October 25, 1993
Armed rightist thugs with full backing of the country’s military, have stepped up their violent attacks aimed at preventing Haitian president Jean-Bertrand Aristide from returning to power.
Washington claims that its contribution of 600 soldiers, as part of a UN force of 1,300 being sent to Haiti, will simply be there to help “retrain” the Haitian army and police. Yet, it was these very same repressive forces that U.S. marines succeeded in installing, training, and equipping with armor in the first place when they occupied the country for 19 years earlier this century.
For 29 years, under both Democratic and Republican administrations, Washington backed and financed the repressive Duvalier dictatorship. Only a massive rebellion of Haiti’s workers and peasants forced an end to the reign of terror in February 1986.
October 25, 1968
LOS ANGELES — The Socialist Workers Party campaign headquarters here was bombed by right wing terrorists on Oct. 16. Police say the explosive was dynamite or a similar substance.
The bomb went off in the stairway leading to the second story offices shared by the SWP and the Young Socialist Alliance. The terrorists left a red, white and blue sticker with the inscription, “United Cuban power.” The bombing is the latest in a series of bomb attacks in L.A. by anti-Castro Cubans.
At a press conference the following morning, Joel Britton, SWP organizer in Los Angeles, said that the responsibility for the bombing lies with the U.S. government. “The war of aggression which the U.S. is carrying on against Vietnam and its anti-Cuba campaign give the inspiration to individuals and rightist groups to carry on their ‘anticommunist’ crusade,” he said.
October 23, 1943
Tired of the runaround they have been getting from the War Labor Board and the company, the swing and night shifts of the Federal Shipbuilding and Dry Dock Co., Kearny, New Jersey, members of Local 16, Industrial Union of Marine and Shipbuilding Workers, CIO, struck October 14.

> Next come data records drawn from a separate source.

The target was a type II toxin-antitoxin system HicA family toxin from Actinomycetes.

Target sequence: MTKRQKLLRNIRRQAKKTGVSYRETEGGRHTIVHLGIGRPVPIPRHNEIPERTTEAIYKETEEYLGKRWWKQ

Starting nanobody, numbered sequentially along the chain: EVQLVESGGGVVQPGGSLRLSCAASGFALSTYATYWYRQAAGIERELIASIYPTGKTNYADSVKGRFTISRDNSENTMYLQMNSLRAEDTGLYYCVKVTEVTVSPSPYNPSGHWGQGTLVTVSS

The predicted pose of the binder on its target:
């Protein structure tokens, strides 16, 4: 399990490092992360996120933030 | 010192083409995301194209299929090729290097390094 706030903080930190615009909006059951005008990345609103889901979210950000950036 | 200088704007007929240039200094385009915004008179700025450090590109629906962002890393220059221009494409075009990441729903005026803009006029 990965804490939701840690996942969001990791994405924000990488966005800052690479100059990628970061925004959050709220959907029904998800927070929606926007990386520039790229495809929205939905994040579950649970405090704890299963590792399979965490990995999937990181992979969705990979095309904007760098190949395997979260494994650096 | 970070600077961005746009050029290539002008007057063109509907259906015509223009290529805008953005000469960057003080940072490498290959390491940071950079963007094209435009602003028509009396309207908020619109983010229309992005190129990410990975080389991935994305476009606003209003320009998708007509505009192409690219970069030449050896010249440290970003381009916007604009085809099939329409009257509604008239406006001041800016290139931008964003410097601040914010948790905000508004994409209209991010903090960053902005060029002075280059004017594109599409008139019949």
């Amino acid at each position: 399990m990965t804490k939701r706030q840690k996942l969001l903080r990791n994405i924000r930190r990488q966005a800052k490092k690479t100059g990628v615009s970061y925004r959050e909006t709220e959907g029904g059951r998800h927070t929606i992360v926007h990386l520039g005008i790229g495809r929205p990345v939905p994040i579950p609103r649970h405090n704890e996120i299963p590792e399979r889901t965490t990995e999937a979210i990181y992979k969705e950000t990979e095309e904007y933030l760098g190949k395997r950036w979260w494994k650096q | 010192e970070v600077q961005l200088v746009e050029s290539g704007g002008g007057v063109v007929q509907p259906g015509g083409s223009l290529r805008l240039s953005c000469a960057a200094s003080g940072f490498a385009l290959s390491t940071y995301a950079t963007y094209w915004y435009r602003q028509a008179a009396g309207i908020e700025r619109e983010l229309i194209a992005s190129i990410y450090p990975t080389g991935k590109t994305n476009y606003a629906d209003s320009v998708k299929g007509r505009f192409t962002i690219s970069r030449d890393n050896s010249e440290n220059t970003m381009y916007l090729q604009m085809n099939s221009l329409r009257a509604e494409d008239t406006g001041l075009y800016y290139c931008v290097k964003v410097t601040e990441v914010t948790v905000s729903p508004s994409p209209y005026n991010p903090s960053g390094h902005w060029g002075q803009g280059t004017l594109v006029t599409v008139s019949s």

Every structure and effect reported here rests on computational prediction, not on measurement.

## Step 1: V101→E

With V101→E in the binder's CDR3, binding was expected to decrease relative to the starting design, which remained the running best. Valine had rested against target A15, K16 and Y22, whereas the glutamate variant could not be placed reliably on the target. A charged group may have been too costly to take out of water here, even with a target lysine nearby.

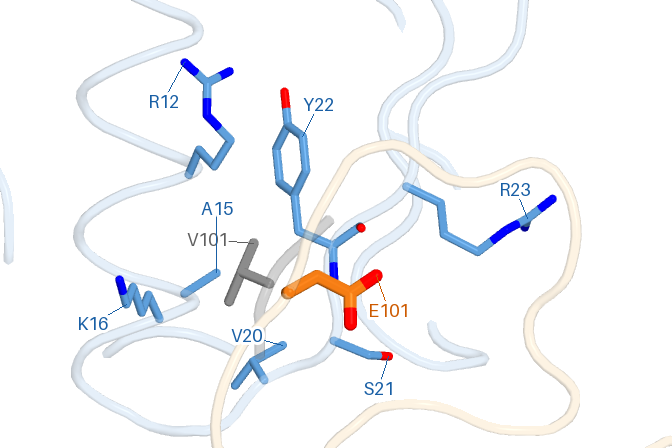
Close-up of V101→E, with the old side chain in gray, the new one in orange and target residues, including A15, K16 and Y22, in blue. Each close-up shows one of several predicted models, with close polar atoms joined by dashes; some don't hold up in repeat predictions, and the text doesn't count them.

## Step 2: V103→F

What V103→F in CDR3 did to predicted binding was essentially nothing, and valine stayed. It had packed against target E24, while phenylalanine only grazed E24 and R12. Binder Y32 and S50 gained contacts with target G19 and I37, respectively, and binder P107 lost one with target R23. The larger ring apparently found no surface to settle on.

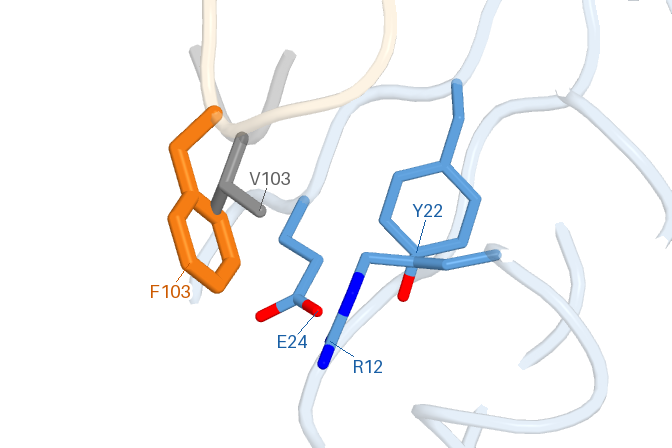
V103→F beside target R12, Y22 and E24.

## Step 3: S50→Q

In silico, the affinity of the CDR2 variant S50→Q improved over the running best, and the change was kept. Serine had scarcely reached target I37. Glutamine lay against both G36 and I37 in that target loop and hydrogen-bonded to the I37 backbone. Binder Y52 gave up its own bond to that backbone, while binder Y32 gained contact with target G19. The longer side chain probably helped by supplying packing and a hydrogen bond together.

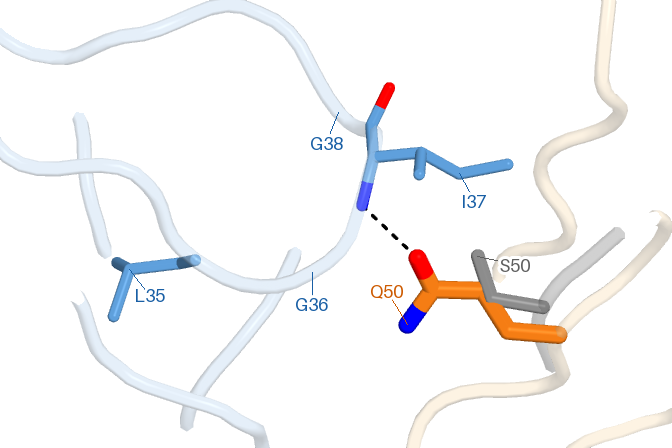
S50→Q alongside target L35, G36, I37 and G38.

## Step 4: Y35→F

The contract expired last June 23. The new contract has not yet been approved by the WLB. The main demand, a 9% wage increase, has been rejected.
As soon as the men struck, the union bureaucracy, the company, and the government apparatus joined to break the strike and punish the strikers. The Selective Service Board reported that all Federal Shipbuilding employes registered with them had been put in 1-A. Those who did not strike, the draft board announced, would be put back into deferred classifications.